La sconfitta come sconfitta di Ettore, dunque. E' Ettore il modello radicale, l'eroe eurasiatico che sapeva d'essere sconfitto perché lo avevano detto le stelle e perché il suo nemico Achille era incantato e aveva tutti gli dei e tutti i poteri a suo favore. Ettore è il mondo aperto dello scarto mentre Achille è il mondo chiuso del privilegio, delle raccomandazioni divine, degli accordi: »Berlusconi si crede potentissimo, è l'erede della partitocrazia, ma già sento dal suo stesso mondo salire il sarcasmo verso di lui, verso la marcia trionfale che lui stesso si suona e si suonerà sino alle elezioni politiche. Noi siamo stati sconfitti da una macchina mostruosa che ha esercitato un controllo sociale del voto, attraverso i sindacati, le istituzioni, il mondo democristiano, Bertinotti e Berlusconi... Tutti insieme. E nel Nord dei sindaci il controllo del voto è stato esercitato dall'altoborghese Berlusconi alleato con i nuovi fascistelli della Lega .

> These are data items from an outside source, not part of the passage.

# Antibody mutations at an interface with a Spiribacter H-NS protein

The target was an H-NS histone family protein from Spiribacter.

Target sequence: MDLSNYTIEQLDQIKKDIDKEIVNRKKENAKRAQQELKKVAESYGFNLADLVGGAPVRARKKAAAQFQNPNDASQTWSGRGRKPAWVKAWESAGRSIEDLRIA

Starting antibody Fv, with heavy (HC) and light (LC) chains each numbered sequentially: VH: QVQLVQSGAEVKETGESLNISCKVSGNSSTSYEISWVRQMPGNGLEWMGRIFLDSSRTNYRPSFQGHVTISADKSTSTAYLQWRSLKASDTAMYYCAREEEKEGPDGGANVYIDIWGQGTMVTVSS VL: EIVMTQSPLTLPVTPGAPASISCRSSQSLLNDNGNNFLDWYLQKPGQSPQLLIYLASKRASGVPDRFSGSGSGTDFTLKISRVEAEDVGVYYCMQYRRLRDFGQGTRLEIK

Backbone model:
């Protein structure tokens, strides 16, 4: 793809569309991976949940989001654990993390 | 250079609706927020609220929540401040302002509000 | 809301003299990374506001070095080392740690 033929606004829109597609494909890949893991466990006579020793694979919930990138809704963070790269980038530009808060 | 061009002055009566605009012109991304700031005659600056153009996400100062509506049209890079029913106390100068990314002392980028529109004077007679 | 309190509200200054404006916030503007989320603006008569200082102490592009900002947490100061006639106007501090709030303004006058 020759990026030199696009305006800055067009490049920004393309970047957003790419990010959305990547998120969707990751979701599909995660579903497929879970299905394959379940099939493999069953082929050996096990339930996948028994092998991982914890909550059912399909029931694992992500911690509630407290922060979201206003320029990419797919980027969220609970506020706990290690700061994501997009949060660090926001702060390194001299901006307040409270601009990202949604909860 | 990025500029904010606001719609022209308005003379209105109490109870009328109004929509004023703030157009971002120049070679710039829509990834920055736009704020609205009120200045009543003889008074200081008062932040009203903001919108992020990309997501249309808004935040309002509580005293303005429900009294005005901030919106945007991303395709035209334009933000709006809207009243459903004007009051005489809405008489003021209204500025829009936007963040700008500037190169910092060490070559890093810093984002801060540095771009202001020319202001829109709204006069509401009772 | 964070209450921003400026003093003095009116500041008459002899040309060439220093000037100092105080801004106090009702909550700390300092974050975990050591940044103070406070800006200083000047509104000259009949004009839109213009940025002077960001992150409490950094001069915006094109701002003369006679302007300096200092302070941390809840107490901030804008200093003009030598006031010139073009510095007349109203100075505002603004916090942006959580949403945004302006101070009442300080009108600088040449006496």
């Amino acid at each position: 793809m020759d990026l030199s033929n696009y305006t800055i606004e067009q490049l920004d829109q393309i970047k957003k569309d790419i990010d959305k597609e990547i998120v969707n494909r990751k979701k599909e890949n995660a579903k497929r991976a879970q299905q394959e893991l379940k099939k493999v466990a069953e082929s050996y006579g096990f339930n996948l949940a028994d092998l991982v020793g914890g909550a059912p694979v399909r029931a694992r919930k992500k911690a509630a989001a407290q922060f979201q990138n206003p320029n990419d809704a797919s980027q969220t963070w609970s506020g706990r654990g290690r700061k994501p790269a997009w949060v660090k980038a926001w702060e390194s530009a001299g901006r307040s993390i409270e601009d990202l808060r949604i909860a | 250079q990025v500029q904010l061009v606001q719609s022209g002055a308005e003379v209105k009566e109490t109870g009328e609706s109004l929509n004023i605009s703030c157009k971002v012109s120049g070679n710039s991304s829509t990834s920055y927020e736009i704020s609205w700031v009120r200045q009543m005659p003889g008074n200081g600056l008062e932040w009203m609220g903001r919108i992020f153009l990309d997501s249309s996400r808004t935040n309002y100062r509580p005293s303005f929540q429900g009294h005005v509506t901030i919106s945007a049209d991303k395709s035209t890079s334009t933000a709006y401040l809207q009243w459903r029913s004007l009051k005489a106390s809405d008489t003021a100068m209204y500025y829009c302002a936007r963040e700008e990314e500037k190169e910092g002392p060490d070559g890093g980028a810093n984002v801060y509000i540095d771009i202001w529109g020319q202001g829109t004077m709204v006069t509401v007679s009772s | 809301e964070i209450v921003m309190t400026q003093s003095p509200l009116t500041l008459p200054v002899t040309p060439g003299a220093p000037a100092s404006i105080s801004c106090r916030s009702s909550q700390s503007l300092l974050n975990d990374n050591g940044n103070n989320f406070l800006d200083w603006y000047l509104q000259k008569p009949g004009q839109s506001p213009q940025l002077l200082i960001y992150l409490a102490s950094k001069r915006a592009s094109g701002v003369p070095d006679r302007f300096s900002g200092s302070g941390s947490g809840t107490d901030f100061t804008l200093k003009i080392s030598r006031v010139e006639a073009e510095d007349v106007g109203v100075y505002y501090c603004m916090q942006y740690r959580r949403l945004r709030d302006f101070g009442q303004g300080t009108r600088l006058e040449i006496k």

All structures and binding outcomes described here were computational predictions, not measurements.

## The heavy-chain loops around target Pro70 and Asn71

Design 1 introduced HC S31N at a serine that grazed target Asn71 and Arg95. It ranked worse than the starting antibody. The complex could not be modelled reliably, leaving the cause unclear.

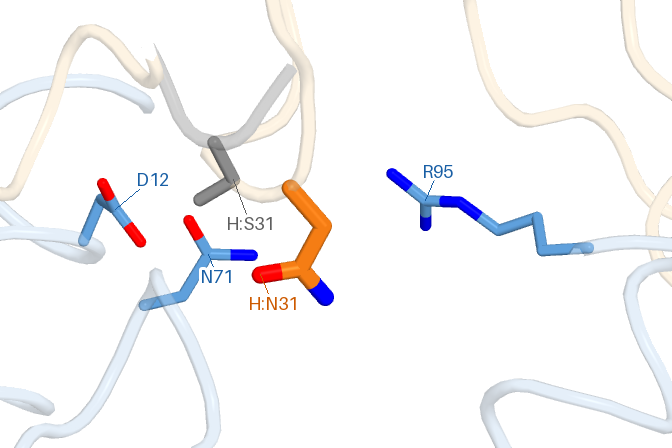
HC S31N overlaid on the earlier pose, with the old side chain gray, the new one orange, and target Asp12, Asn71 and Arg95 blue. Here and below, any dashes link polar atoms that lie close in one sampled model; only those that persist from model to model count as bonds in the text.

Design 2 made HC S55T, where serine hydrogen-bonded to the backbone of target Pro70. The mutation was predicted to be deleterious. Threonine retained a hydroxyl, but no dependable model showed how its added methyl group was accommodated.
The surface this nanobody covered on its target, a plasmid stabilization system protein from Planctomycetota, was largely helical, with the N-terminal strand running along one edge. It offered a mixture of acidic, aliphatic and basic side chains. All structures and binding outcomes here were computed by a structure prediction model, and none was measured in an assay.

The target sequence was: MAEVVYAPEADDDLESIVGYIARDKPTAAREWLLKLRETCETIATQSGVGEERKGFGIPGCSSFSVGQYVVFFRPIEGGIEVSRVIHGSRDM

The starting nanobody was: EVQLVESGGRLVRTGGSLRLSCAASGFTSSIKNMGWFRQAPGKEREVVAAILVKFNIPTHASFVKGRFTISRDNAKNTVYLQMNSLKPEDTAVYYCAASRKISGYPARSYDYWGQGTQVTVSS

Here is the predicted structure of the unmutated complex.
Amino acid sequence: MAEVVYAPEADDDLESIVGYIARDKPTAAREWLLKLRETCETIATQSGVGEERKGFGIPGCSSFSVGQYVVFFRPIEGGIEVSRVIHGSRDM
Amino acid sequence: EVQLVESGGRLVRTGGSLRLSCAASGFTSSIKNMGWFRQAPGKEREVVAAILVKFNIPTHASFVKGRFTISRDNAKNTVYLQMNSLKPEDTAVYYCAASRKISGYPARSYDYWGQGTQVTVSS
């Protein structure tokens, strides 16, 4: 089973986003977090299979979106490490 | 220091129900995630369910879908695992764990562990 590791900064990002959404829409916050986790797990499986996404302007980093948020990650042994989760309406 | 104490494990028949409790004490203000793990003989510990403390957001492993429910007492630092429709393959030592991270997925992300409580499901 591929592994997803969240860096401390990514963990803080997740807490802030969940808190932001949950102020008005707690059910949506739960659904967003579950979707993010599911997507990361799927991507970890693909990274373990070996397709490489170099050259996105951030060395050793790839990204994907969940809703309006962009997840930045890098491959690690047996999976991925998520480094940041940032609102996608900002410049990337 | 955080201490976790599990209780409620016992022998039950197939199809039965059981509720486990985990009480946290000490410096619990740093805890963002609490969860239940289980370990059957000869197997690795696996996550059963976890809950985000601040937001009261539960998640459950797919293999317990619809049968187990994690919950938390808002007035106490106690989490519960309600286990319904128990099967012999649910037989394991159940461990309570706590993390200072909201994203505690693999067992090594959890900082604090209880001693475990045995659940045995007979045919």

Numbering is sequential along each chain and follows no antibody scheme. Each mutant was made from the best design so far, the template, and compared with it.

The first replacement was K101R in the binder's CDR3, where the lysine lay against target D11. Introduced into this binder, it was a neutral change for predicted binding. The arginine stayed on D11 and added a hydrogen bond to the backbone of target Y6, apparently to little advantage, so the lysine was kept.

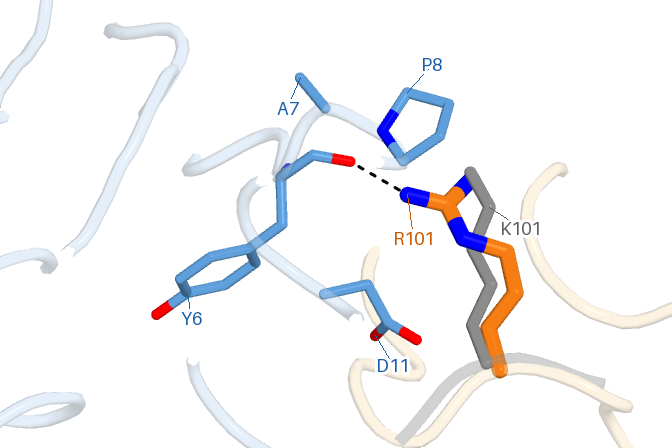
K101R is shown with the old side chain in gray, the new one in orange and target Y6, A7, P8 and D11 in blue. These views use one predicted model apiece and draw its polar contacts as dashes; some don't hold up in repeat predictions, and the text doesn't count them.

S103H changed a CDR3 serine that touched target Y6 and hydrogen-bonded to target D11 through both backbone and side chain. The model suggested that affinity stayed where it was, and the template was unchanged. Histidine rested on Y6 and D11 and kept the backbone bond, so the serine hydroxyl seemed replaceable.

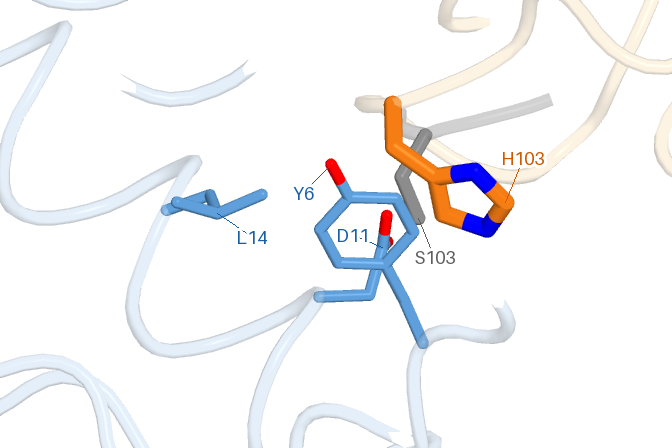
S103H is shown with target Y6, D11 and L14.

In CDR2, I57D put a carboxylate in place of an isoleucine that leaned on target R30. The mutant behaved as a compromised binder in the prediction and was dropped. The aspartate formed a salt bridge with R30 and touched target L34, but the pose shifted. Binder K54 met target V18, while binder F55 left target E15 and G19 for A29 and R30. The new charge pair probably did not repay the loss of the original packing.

Ma Ettore non è solo l'eroe sconfitto che salva il valore del rischio, l'eroe della Storia come bivio o quadrivio, è anche colui che anticipa e annuncia la morte dello stesso Achille: »Sappiamo che gli elettori di centrodestra che non sono andati a votare capiranno molto presto di avere combattuto e vinto contro i loro alleati, cioè contro se stessi, di avere ridato vita e forza all'arroganza dei sindacati, ai Bertinotti, ai Bossi, alla corporazione dei giudici... Quando se ne accorgeranno, e sarà sullo loro pelle, li accoglieremo con un sorriso radicale. Assisteremo con malinconia alla nuova Bicamerale, ma non diremo loro: ricordatevi del 21 maggio. Non rinfacceremo loro questa ferita, questa sconfitta, questa miseria di avere sparato sui loro compagni di sventura e di disgrazie .
Una sola obiezione: forse anche dietro al referendum si nasconde la vecchia concezione della politica, la politica come chiamata alle armi, la politica a tutte le ore, la pervasività della politica, la retorica della politica, il tumore della politica. Quando Ettore fu ammazzato, sua moglie Andromaca, nella rievocazione che ne fece Baudelaire, tentò di ricostruire la città di Troia, persino nei dettagli. Forse è questo il paradosso radicale: come Andromaca anche i radicali, pur essendo i gladiatori della modernità, rischiano di battere i piedi senza avanzare, di »piétiner nella nostalgia.